2019年9月より発作性心房細動に対してクライオバルーンアブレーションを導入しました。肺静脈1本を1回の冷却(約3分)で隔離できる画期的なデバイスで、短時間、低侵襲かつ安全性の高い治療です。週2?3日のアブレーション治療を行っていますので、抗凝固療法が十分な場合には不整脈外来受診から最短で1?2週間で治療できます。また従来のペースメーカーや植え込み型除細動器、両心室ペースメーカーに加え、小型のリードレスペースメーカー、静脈リードを使用しない完全皮下植え込み型除細動器などの治療も積極的に行っております。
17年6月より心臓カテーテル検査時穿刺部位として遠位橈骨動脈アプローチを導入しました。徐々に一般的となっており、20年7月に出版されたテキストの一部を担当させていただきました。今後も普及に貢献したいと考えています。

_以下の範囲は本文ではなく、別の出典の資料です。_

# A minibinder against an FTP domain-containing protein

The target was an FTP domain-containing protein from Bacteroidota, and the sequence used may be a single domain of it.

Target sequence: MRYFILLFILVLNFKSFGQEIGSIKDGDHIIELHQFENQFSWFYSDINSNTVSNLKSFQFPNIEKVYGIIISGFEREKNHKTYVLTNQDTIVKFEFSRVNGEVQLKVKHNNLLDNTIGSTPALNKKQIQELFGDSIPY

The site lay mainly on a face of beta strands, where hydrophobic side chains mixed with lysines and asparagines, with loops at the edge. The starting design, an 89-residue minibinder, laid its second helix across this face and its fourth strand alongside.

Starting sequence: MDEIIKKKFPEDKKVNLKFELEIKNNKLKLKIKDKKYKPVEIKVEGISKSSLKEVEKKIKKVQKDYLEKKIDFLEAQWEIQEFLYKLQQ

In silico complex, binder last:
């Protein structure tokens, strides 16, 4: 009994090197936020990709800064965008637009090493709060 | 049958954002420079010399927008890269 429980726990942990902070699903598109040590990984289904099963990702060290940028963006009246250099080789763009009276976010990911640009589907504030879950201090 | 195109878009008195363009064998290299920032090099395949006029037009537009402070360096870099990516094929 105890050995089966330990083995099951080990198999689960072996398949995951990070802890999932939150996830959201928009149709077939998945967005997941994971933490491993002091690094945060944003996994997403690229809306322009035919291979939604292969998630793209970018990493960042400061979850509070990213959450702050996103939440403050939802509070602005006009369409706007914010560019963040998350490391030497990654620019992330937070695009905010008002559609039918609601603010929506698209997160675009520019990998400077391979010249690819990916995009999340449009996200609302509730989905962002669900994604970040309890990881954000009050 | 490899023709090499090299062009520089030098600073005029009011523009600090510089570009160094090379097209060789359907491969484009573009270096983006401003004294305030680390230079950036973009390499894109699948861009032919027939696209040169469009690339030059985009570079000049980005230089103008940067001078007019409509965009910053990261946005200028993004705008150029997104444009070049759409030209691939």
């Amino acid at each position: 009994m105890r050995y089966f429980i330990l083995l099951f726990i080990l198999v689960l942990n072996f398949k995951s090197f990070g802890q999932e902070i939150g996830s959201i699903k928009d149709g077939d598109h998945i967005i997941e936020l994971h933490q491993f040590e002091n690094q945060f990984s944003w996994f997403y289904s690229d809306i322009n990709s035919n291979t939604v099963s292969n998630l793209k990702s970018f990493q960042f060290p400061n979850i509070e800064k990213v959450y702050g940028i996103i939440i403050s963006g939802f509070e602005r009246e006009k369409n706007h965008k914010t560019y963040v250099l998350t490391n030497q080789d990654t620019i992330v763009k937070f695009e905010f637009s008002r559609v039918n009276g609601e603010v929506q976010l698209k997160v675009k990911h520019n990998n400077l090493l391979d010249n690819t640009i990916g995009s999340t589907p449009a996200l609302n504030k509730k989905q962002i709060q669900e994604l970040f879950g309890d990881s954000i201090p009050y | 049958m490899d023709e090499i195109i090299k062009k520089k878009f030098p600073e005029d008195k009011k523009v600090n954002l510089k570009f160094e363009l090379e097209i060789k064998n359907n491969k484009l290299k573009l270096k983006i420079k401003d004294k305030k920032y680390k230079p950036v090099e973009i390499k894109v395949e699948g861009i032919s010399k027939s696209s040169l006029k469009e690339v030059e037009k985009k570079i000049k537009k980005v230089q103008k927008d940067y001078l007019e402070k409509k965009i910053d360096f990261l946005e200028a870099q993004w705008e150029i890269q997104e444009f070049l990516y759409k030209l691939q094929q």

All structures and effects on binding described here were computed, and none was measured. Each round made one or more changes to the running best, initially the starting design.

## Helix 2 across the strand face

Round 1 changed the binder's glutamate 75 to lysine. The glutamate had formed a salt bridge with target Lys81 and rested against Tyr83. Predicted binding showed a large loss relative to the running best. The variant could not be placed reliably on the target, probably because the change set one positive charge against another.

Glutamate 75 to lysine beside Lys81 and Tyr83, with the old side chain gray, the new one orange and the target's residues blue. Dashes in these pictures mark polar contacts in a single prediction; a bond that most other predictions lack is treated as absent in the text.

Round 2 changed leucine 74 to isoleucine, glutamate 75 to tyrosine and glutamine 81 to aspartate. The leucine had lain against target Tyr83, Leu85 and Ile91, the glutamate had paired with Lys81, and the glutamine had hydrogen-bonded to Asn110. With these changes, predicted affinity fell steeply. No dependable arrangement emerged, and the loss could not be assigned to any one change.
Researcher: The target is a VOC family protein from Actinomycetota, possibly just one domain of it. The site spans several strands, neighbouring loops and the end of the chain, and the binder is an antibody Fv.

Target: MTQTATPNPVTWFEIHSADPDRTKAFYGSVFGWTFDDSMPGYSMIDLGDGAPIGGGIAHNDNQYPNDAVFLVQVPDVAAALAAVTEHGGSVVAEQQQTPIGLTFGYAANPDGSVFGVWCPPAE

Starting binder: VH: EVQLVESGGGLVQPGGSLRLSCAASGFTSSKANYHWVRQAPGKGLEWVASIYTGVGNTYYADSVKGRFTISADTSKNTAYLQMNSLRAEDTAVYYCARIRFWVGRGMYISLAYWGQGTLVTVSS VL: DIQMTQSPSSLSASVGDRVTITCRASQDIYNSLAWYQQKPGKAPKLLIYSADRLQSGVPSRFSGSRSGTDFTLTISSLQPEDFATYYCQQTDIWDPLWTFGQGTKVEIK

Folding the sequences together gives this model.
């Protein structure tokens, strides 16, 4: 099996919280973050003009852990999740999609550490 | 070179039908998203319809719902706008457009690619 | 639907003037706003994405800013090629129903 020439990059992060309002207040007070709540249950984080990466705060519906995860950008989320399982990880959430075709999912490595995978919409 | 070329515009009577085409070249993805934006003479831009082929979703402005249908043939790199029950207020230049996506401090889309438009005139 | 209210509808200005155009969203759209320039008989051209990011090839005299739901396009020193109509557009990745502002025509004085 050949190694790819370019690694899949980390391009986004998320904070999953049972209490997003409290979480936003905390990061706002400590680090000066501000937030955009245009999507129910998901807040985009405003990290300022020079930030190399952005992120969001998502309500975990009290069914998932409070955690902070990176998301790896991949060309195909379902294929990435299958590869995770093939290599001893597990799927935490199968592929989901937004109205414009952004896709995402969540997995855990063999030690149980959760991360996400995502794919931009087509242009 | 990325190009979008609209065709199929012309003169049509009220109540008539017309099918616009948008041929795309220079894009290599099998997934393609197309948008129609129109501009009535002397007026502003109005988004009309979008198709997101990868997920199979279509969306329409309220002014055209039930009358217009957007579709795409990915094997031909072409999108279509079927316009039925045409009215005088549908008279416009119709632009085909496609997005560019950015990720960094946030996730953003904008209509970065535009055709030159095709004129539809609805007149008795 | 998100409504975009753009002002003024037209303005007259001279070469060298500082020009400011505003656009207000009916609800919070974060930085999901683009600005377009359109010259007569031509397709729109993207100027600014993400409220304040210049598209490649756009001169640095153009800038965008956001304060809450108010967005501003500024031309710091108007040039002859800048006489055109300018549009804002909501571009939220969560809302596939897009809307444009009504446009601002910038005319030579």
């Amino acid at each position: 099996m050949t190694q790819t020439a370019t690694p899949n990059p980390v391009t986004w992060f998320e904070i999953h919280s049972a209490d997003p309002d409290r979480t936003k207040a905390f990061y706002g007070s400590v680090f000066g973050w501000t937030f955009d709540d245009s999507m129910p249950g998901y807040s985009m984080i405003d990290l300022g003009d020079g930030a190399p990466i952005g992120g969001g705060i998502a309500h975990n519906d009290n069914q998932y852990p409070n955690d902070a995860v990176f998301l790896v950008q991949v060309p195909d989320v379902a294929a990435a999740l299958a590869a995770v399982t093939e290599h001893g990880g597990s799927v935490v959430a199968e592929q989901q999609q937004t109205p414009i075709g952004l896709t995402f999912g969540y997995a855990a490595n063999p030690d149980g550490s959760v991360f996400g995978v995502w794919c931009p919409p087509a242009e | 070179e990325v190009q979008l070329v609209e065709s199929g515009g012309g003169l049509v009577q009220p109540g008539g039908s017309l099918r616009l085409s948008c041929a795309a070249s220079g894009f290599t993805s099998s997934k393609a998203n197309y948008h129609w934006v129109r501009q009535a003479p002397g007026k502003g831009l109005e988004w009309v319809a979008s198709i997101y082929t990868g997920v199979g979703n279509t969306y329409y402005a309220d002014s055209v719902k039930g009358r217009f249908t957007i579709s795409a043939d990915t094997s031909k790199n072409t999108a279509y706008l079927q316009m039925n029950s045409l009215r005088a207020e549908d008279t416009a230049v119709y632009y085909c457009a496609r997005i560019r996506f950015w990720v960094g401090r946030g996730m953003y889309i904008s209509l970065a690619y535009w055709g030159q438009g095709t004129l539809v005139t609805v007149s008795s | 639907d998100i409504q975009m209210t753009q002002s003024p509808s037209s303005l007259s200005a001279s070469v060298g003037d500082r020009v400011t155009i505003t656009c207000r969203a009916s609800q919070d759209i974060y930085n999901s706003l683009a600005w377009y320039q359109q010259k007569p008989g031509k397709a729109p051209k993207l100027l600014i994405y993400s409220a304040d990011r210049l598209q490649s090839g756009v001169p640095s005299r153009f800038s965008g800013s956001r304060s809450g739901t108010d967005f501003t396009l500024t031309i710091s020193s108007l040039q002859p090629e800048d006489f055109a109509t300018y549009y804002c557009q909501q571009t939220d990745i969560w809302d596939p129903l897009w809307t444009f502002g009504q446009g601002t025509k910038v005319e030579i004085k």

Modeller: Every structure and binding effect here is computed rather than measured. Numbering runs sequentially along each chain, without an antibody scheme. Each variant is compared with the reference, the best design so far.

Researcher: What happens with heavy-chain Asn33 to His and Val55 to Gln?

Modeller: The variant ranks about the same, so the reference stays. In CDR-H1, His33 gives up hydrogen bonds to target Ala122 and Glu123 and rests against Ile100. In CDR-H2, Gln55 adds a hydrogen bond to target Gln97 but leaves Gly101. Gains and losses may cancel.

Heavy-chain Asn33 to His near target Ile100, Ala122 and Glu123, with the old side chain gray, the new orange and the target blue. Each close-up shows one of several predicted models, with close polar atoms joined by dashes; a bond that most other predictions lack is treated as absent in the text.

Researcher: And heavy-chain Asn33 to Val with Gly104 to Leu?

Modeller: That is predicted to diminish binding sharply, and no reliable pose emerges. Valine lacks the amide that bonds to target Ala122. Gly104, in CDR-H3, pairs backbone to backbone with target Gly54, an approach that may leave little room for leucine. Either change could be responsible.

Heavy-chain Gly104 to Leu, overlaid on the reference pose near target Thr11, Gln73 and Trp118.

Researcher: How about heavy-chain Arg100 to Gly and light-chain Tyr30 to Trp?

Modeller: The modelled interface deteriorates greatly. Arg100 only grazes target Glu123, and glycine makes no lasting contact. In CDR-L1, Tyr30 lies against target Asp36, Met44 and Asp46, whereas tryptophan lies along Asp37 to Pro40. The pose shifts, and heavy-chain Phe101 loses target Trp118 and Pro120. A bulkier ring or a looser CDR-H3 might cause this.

われわれの大きな役割は、多くの患者さんに良質の医療を速やかに届けることであります。そのため、まれな病態、疾患に対しては、久留米大学や九州大学と提携して診療に当たっています。もちろん、最新の医療を提供するために多くの臨床研究を行い、国内外の学会、ライブコースにも参加し、演題発表を行うとともに、最先端の医療技術を取り入れるよう尽力しています。
取り扱う主な疾患
地域の医療機関と連携し循環器疾患に広く対応しています。主な診療内容について紹介します。
1. 虚血性心疾患(狭心症、心筋梗塞)
急性冠症候群(急性心筋梗塞、不安定狭心症)では、早期の血流再開が大切ですので、循環器内科医が院内に常駐し、いつでもカテーテル検査を行える体制を取っています。慢性冠疾患に対しては、検査を適宜実施し、適切な治療方針を判断します。
2. 心不全
救急患者には迅速な対応、早期の症状軽減を図っています。原因に応じた治療が大切ですので、画像検査、カテーテル検査などで鑑別し、薬剤療法、カテーテル治療、外科治療、再同期療法(CRT)などの治療を行っています。
3. 不整脈
脈が速い不整脈に対してはカテーテルアブレーションを行っています。心房細動は、症状がある、心不全や脳梗塞を起こしたことがある、若年の場合などはカテーテル治療を検討します。また脈が遅い不整脈で症状がある場合はペースメーカー治療を行います。
4. 末梢動脈疾患
間欠性跛行による歩行距離の低下、下肢重症虚血による潰瘍形成に対して、血管外来で内科と外科で協力して診療します。
症例実績
2019年度の、心臓カテーテル検査件数(心カテ数)は428件、経皮的冠動脈形成術件数(PCI数)は250件、不整脈に対するカテーテルアブレーション件数は127件でした。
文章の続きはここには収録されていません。